É o caso do uso de fios de sustentação. Eles são inseridos na camada subcutânea, sob anestesia local, através de agulhas que já vêm embutidas nos fios para servirem de passagem destes. São essas agulhas que possibilitam a inserção dos fios com mínimos efeitos traumáticos, sem necessidade de grandes incisões, o que torna possível a realização do procedimento (geralmente) sem deixar marcas perceptíveis.  A direção que se posiciona cada fio é sempre contrária à queda natural dos tecidos da face, gerando um vetor de força que compensa parcialmente o deslocamento da pele, músculos e gordura facial.

Alguns fios foram desenvolvidos com garras (uma espécie de espinhos ao longo do comprimento do fio) para aumentar o contato com os tecidos e, consequentemente, seu poder de tração. O efeito de rejuvenescimento se dá tanto pelo reposicionamento dado por essa tração, quanto pela reação de produção de colágeno que acontece em volta do fio.

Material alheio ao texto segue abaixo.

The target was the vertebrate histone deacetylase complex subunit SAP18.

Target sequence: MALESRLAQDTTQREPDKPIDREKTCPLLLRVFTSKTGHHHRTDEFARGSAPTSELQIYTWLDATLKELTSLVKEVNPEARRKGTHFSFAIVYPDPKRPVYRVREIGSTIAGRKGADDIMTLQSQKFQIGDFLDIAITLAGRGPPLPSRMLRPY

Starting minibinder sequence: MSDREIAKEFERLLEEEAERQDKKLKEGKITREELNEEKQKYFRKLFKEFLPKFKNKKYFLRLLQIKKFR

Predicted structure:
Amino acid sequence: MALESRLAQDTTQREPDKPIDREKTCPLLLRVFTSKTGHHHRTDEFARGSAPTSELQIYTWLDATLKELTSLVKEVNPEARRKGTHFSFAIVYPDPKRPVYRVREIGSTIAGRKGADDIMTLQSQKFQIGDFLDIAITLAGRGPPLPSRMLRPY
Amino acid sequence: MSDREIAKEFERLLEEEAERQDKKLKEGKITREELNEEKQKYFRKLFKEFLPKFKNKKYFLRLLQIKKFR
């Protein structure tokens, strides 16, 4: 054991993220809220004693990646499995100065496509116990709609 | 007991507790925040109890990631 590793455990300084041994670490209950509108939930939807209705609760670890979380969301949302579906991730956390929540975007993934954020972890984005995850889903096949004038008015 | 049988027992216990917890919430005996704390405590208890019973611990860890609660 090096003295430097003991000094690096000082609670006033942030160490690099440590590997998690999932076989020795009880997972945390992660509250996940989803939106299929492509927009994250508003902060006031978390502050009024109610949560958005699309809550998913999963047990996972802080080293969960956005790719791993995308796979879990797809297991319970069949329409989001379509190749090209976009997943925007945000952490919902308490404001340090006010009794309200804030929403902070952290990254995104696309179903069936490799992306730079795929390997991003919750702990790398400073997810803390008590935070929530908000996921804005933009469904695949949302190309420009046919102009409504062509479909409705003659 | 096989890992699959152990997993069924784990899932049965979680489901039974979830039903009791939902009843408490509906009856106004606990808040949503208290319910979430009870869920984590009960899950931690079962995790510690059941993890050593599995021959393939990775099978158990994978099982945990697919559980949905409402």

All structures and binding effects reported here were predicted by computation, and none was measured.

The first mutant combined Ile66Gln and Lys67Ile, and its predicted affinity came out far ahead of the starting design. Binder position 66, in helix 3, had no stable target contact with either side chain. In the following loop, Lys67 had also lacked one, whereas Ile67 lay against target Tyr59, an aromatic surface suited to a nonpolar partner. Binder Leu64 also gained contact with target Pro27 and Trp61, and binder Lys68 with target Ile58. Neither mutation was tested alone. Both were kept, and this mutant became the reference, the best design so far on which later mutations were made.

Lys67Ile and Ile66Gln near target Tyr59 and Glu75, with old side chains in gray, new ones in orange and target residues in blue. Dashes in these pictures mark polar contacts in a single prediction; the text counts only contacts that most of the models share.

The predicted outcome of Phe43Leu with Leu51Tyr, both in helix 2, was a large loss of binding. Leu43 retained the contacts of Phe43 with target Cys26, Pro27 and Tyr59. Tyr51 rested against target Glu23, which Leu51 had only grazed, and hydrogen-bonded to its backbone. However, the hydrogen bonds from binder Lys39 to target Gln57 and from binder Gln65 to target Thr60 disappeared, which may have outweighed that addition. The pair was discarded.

Quando falamos do efeito lifting dos fios, estamos falando de um reposicionamento de pele por volta de 1 a 2cm. Isso pode trazer leveza para o aspecto geral da face e suavizar sulcos decorrentes da flacidez, como o bigode chinês e as linhas de marionetes.

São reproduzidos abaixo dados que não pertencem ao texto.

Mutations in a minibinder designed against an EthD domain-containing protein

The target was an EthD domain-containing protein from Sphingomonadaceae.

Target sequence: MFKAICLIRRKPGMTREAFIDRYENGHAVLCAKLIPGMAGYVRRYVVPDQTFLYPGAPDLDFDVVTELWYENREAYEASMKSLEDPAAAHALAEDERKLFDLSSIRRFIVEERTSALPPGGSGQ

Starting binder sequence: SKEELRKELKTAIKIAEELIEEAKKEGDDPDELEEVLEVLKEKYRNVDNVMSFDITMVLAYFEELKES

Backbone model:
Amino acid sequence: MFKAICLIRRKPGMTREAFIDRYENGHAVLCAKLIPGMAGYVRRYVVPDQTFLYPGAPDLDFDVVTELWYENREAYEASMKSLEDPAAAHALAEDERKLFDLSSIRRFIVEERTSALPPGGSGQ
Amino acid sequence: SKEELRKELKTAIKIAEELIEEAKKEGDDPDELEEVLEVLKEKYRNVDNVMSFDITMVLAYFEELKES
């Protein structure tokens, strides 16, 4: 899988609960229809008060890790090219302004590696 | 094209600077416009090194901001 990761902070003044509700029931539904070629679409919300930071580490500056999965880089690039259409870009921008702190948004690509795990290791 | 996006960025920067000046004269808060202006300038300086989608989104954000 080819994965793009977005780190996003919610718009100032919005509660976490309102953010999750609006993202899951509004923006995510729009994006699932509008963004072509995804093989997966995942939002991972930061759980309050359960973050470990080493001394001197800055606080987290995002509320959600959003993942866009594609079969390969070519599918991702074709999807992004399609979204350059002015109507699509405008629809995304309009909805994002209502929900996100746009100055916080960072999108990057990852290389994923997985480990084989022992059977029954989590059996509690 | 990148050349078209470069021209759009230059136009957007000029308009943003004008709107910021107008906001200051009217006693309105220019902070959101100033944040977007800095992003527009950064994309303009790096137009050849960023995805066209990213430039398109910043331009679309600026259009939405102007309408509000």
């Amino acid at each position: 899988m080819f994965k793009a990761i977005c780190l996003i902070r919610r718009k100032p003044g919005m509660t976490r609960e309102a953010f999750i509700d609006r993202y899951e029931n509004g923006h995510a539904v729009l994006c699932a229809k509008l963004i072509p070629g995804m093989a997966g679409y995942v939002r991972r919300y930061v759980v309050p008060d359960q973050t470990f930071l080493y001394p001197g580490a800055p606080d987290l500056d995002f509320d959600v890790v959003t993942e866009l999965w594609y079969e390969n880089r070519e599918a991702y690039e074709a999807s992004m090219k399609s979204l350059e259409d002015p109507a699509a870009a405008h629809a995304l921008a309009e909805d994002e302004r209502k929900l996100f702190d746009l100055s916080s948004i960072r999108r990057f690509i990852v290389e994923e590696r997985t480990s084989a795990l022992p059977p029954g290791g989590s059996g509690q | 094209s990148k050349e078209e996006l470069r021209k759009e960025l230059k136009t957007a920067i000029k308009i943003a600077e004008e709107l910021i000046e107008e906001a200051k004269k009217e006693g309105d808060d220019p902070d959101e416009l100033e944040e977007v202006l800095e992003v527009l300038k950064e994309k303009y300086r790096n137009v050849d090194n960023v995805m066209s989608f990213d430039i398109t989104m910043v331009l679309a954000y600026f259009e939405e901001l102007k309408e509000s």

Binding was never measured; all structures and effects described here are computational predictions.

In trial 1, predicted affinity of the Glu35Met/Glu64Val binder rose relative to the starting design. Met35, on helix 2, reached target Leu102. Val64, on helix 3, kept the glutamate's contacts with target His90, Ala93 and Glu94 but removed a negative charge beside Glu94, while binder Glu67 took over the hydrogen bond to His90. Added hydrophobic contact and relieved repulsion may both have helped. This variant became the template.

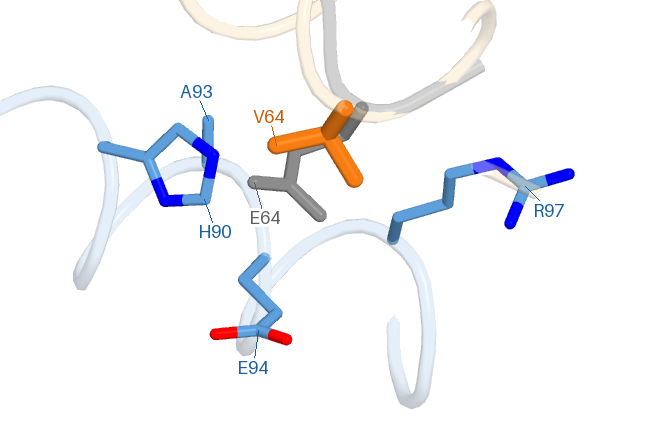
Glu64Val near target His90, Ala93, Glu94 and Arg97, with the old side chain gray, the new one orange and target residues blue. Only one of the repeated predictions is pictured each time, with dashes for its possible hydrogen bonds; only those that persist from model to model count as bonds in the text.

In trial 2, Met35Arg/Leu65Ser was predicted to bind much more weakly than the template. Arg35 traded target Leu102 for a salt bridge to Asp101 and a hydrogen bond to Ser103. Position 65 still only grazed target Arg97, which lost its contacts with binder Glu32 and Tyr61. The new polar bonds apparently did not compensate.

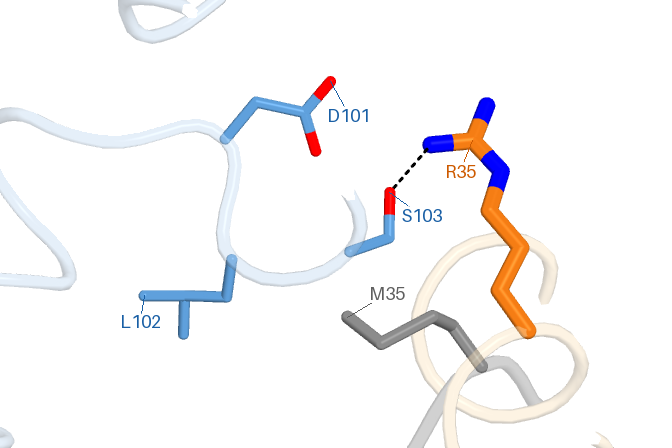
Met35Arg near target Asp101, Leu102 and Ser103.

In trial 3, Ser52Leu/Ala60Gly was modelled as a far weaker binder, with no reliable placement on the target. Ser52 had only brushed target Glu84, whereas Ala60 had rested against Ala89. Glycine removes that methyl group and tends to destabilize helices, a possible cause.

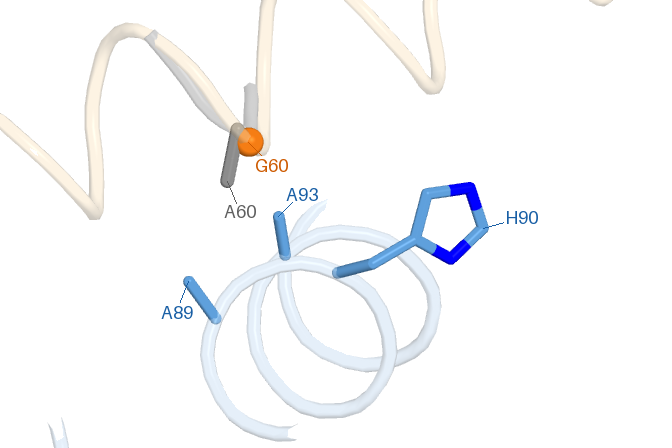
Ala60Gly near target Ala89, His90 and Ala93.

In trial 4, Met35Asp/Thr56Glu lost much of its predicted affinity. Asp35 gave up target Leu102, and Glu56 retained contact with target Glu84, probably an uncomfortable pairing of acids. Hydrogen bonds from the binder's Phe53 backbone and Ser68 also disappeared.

Atualmente, as preferências são pelos fios de materiais absorvíveis, isto é, feitos de partículas que, após inseridos na pele, vão sofrendo hidrólise e se degradando naturalmente. À medida que o efeito de tração desaparece, já que o fio vai sendo metabolizado, há um certo efeito tensor residual devido à produção de colágeno que há em resposta à presença do fio.

Mas será que podemos nutrir a expectativa de que essa sustentação e produção de colágeno dada pelos fios é equivalente a um lifting facial cirúrgico!?

A resposta é NÃO. Não devemos imaginar que o efeito de sustentação superficial oferecido pelos fios chega a equivaler a todo o reposicionamento dado pelo lifting cirúrgico – um procedimento que ancora desde as camadas profundas de músculos e gordura, e retira o excesso de pele que o envelhecimento ocasiona. Fios não resolvem os casos em que haja pele redundante ou um grau de foto envelhecimento avançado. Na verdade, o paciente ideal para a indicação dos fios é um paciente jovem, sem muitas rugas nem excesso de pele, que deseja sustentar a queda inicial dos tecidos da face. Aquela paciente que ainda não apresenta indicação cirúrgica, mas que já se incomoda com o grau de ptose (ou seja, deslocamento inferior dos tecidos) da face.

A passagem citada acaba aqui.